2.Eat small meals often: Adjust to 5-6 meals/day during the second and third trimester of pregnancy to relieve gastric discomfort.
3.Control weight gain: Reasonable weight gain based on pre-pregnancy BMI, generally recommended to be 10-15kg.
4.Avoid taboo foods: Raw food, alcohol, high-mercury fish, etc. should be strictly avoided.
3. Nutritional focus in stages
| pregnancy stage | Nutritional Focus | FAQ |
|---|---|---|
| First trimester (1-12 weeks) | Supplement folic acid and vitamin B6 to relieve morning sickness | Loss of appetite and severe morning sickness |
| Second trimester (13-28 weeks) | Increase protein, calcium and iron intake | Leg cramps, constipation |
| Third trimester (29-40 weeks) | Control calories and supplement DHA | Edema, heartburn |
4. Recommended popular nutritional recipes
1.Iron supplement package: Beef stir-fried spinach + red dates and wolfberry porridge (containing 32 mg of iron)
2.calcium supplement breakfast: Milk oatmeal + sesame paste + cheese (containing 800mg calcium)
3.Anti morning sickness drink: Ginger honey water + vitamin B6 supplement
5. Expert advice
1. The Chinese Nutrition Society emphasizesHigh-quality protein should be increased during pregnancy, but the frequency of animal offal intake needs to be controlled (1-2 times per week).
2. The latest research shows thatGut flora healthIt has a significant impact on the immune system of pregnant women.
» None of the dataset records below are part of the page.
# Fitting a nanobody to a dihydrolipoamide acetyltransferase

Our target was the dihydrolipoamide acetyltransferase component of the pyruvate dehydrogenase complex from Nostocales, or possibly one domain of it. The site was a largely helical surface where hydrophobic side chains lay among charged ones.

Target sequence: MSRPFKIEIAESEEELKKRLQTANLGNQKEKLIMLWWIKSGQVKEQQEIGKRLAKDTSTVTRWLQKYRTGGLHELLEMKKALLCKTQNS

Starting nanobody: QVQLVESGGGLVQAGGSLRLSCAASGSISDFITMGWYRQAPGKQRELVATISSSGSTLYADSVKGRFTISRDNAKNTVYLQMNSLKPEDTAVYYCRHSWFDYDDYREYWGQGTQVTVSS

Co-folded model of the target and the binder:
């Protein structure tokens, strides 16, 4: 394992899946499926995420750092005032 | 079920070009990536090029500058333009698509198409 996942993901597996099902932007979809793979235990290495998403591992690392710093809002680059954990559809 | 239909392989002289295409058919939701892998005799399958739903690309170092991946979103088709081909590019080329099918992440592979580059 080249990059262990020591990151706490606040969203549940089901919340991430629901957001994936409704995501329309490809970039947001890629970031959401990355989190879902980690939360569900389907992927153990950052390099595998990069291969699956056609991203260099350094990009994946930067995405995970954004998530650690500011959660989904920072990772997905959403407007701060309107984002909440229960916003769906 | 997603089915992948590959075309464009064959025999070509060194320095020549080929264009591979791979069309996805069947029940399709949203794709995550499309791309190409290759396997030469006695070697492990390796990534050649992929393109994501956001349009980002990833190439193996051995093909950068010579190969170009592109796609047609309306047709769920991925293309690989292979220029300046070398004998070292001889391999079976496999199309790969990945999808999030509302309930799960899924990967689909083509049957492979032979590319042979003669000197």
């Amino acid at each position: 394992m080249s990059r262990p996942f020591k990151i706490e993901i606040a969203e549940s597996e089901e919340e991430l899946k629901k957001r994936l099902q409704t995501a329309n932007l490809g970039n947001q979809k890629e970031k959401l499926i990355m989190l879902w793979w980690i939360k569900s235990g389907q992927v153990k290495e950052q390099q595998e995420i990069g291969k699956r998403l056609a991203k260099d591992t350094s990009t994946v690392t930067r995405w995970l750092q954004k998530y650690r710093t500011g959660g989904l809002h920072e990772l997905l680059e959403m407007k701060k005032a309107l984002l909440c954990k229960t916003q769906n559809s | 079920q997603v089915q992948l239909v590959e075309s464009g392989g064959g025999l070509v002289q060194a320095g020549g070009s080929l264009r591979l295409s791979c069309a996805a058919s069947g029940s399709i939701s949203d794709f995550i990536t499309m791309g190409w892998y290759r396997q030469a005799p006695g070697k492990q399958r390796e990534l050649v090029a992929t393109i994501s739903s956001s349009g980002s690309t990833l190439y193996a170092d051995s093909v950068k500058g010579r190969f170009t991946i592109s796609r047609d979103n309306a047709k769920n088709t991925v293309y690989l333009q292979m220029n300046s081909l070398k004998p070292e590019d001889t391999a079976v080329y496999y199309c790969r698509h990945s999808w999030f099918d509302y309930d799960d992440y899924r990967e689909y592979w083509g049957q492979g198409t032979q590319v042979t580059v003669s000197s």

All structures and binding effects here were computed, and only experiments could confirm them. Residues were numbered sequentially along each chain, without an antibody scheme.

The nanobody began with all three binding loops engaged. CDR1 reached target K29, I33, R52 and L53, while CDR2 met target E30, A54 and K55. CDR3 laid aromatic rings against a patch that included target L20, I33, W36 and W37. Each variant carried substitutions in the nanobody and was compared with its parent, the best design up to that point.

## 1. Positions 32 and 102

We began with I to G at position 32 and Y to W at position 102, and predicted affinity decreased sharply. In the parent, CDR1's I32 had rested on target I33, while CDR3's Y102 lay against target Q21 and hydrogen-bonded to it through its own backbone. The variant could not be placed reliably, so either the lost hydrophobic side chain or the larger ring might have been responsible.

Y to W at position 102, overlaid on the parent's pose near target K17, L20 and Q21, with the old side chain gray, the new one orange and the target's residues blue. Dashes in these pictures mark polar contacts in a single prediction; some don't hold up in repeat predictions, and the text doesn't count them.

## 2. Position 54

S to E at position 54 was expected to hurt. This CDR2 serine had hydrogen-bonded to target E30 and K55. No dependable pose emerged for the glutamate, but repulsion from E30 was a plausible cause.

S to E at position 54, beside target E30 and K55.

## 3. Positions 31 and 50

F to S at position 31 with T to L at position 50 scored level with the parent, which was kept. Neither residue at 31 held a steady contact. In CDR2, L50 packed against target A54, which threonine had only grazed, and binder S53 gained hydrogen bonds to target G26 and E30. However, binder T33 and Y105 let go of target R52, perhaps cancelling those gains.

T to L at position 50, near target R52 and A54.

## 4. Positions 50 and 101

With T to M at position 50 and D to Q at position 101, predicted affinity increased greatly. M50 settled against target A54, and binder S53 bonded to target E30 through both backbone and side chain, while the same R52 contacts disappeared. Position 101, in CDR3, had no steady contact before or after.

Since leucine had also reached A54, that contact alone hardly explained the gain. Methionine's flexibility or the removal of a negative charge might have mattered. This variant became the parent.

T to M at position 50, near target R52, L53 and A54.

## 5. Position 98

It is recommended to consume probiotic foods (such as yogurt) every day.
3. Recommendations from Harvard Medical SchoolOmega-3 fatty acidsIngestion should give priority to small deep-sea fish (such as salmon).
6. Clarification of common misunderstandings
| Misunderstanding | facts |
|---|---|
| Pregnant women need to eat for two | In the second trimester, you only need to increase your calories by 300 calories per day (about 1 apple + 1 slice of bread) |
| The more fruits, the better | 200-400g per day is appropriate. Excessive intake may easily cause gestational diabetes. |
| Must drink milk powder for pregnant women | Those who eat a balanced diet do not need additional supplements |
Scientific and reasonable pregnancy diet should pay attention toQuality not quantity, it is recommended that every expectant mother develop a personalized nutrition plan based on her own situation, and conduct regular prenatal check-ups and nutritional assessments to ensure the health of mother and baby.